Teaching

As a graduate student at the University of Iowa, I've had the opportunity to serve as a Teaching Assistant for a few different courses. Below, I've provided the course description for each of these courses. I've also featured a few comments that appeared on my student evaluations. 

Courses

PHIL:1033 The Meaning of Life (Fall '23/Spring '24)

Course Description: This course will be a survey and careful examination of answers to the question: what is the meaning of life? This seems to be an important question; indeed it seems to be the question, but philosophers have taken a number of different positions in attempting to answer it. In the first segment of the course, we will consider the issue of whether or not there is a connection between the value of human pursuits and the existence of God and the afterlife. In the second segment we will address the related issue of whether or not the best life is a life of hedonistic self-interest or a life that is guided by a concern for those around us. In the next segment of the course we will consider the Stoic and Buddhist view that happiness is not a matter of making things go as we please but instead is a matter of adjusting to the way that things happen inevitably and on their own. Then we will discuss what some critics have taken to be obstacles in the way of a meaningful life--for example the internet, technology, modernity, and the I-pod. The semester will conclude with a discussion of the prospect that life is just absurd. Philosophers have offered compelling insights on the different sides of these issues, and we will have a lot of discussion to try to sort it all out. Assignments will include study-question assignments, two exams, and active participation in discussion section.

PHIL:1401 Matters of Life and Death (Fall '24/Spring '25)

Course Description: In this course we begin by examining theoretical questions about morality: What constitutes a good or valuable life for a human being?  What is it for an action to be right or wrong? Is morality relative to culture? Does it depend on God’s authority or command?  Is the rightness/wrongness of actions determined solely by the consequences of actions?  What role, if any, do agents’ motives or intentions play in determining the rightness or wrongness of actions?  We then turn to applied ethics, examining the controversial topics with help from ethical theory:

Virtual Reality and the Sources of Value: What are the values and dangers of virtual reality, simulations, and gaming?  Is it morally problematic to spend increasing amounts of time in a “fake” reality with created online identities?  Can you lead a good life in a virtual world?  What can we learn by reflecting on virtual reality about the sources of value or goodness in the world?

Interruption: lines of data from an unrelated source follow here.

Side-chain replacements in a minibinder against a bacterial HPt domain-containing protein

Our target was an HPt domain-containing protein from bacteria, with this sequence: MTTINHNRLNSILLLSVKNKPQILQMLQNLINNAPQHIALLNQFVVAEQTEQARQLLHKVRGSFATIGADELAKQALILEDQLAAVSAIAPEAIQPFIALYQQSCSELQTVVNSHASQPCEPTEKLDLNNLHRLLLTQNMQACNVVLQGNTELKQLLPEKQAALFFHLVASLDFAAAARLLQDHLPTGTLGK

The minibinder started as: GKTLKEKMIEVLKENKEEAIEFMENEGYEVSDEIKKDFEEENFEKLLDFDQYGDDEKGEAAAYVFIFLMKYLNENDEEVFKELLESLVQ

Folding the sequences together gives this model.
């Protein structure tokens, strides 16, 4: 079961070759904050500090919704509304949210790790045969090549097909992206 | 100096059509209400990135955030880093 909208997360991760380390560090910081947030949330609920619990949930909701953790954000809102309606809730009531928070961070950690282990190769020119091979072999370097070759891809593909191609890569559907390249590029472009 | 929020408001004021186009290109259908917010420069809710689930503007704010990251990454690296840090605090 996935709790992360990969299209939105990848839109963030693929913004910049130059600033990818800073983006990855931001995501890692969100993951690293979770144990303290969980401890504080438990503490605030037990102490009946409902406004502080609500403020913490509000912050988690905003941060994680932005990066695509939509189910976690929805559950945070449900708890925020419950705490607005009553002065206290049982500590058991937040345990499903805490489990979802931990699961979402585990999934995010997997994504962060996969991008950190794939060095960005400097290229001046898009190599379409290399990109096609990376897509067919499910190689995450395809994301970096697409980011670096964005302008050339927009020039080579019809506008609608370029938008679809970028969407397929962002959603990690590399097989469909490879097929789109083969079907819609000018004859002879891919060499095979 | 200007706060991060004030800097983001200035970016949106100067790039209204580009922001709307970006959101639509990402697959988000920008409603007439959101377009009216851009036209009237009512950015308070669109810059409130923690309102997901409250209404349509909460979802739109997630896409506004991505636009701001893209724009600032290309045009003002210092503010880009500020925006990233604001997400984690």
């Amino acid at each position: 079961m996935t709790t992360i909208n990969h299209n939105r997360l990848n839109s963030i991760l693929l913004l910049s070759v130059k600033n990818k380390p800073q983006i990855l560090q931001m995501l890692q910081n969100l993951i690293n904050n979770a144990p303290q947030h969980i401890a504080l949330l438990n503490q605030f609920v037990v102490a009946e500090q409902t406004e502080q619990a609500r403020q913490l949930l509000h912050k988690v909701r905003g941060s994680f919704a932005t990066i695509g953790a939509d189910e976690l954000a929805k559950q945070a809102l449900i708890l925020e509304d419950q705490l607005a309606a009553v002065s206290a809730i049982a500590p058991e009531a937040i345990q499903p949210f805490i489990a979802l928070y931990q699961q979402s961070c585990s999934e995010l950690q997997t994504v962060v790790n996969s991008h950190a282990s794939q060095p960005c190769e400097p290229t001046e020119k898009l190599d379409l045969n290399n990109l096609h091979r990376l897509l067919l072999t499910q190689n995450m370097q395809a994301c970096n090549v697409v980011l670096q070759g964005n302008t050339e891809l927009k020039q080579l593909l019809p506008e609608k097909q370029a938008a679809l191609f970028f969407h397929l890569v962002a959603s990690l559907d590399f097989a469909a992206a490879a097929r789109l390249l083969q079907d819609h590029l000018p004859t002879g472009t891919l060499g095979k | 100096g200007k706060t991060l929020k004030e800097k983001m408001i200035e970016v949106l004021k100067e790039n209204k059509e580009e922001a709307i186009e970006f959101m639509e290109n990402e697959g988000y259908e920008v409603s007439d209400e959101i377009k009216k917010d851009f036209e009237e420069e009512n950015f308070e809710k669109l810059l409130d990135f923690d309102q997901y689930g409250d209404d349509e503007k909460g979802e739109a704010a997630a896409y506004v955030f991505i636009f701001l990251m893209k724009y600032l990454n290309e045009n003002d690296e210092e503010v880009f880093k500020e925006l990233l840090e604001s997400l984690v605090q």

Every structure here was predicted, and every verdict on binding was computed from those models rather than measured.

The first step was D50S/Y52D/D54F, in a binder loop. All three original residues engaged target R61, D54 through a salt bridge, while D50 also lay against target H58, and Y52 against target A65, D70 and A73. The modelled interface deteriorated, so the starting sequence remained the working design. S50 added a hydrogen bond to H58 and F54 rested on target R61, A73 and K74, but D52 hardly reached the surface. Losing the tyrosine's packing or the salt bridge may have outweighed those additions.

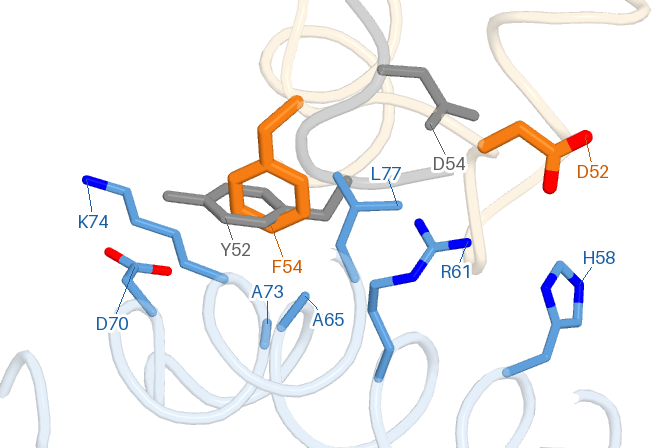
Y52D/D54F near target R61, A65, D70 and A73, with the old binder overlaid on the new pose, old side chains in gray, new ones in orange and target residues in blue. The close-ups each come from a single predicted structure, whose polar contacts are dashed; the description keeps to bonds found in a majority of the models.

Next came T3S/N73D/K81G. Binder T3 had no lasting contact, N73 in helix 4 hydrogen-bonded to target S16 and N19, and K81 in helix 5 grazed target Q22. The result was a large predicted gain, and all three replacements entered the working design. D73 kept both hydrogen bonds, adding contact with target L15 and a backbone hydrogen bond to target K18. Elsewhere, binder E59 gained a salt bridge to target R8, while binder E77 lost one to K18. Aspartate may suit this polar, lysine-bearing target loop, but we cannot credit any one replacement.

Poverty:  There are people who are starving, or who lack basic necessities (heat, water, food, clothes, safety, health, etc.), and whose life I could save or improve by giving up some of my income or wealth.  It would be good to do so.  But is it my duty to do so, or am I morally entitled to keep my money, perhaps because I earned it? If there is some other justification for keeping what I don’t need to survive while other die, what is it?    

Abortion: Is it permissible to have an abortion?  If it is permissible because the fetus is not a developed person, then why is it wrong to kill a newborn infant?  If it is impermissible to kill a fetus because doing so keeps a future possible person from existing, then why is contraception and abstaining from sex, which keeps some possible future persons from existing, permissible? 

Animal Ethics: Is it ever permissible to kill animals for food when we don’t need to do so to survive?  If it is permissible, would it be permissible to kill humans for food too?  If it is not, what’s the difference?  Because we are more rational than animals? More powerful than animals?  Of a different species than animals? Because we are the top of the food chain?  Are any of these reasons good reasons to kill animals for food but not kill humans for food?

Autonomous Weapons: We are increasingly relying on complex computer systems (AI) to make decisions previously only reserved for humans. Perhaps in many of these areas, the development is by and large a good thing.  But what about the use of autonomous weapons in war?  Should such a use be banned? Should an AI system ever be allowed to make “kill” decisions without human input? Without human supervision?  Who should be held responsible when it makes a fatal error?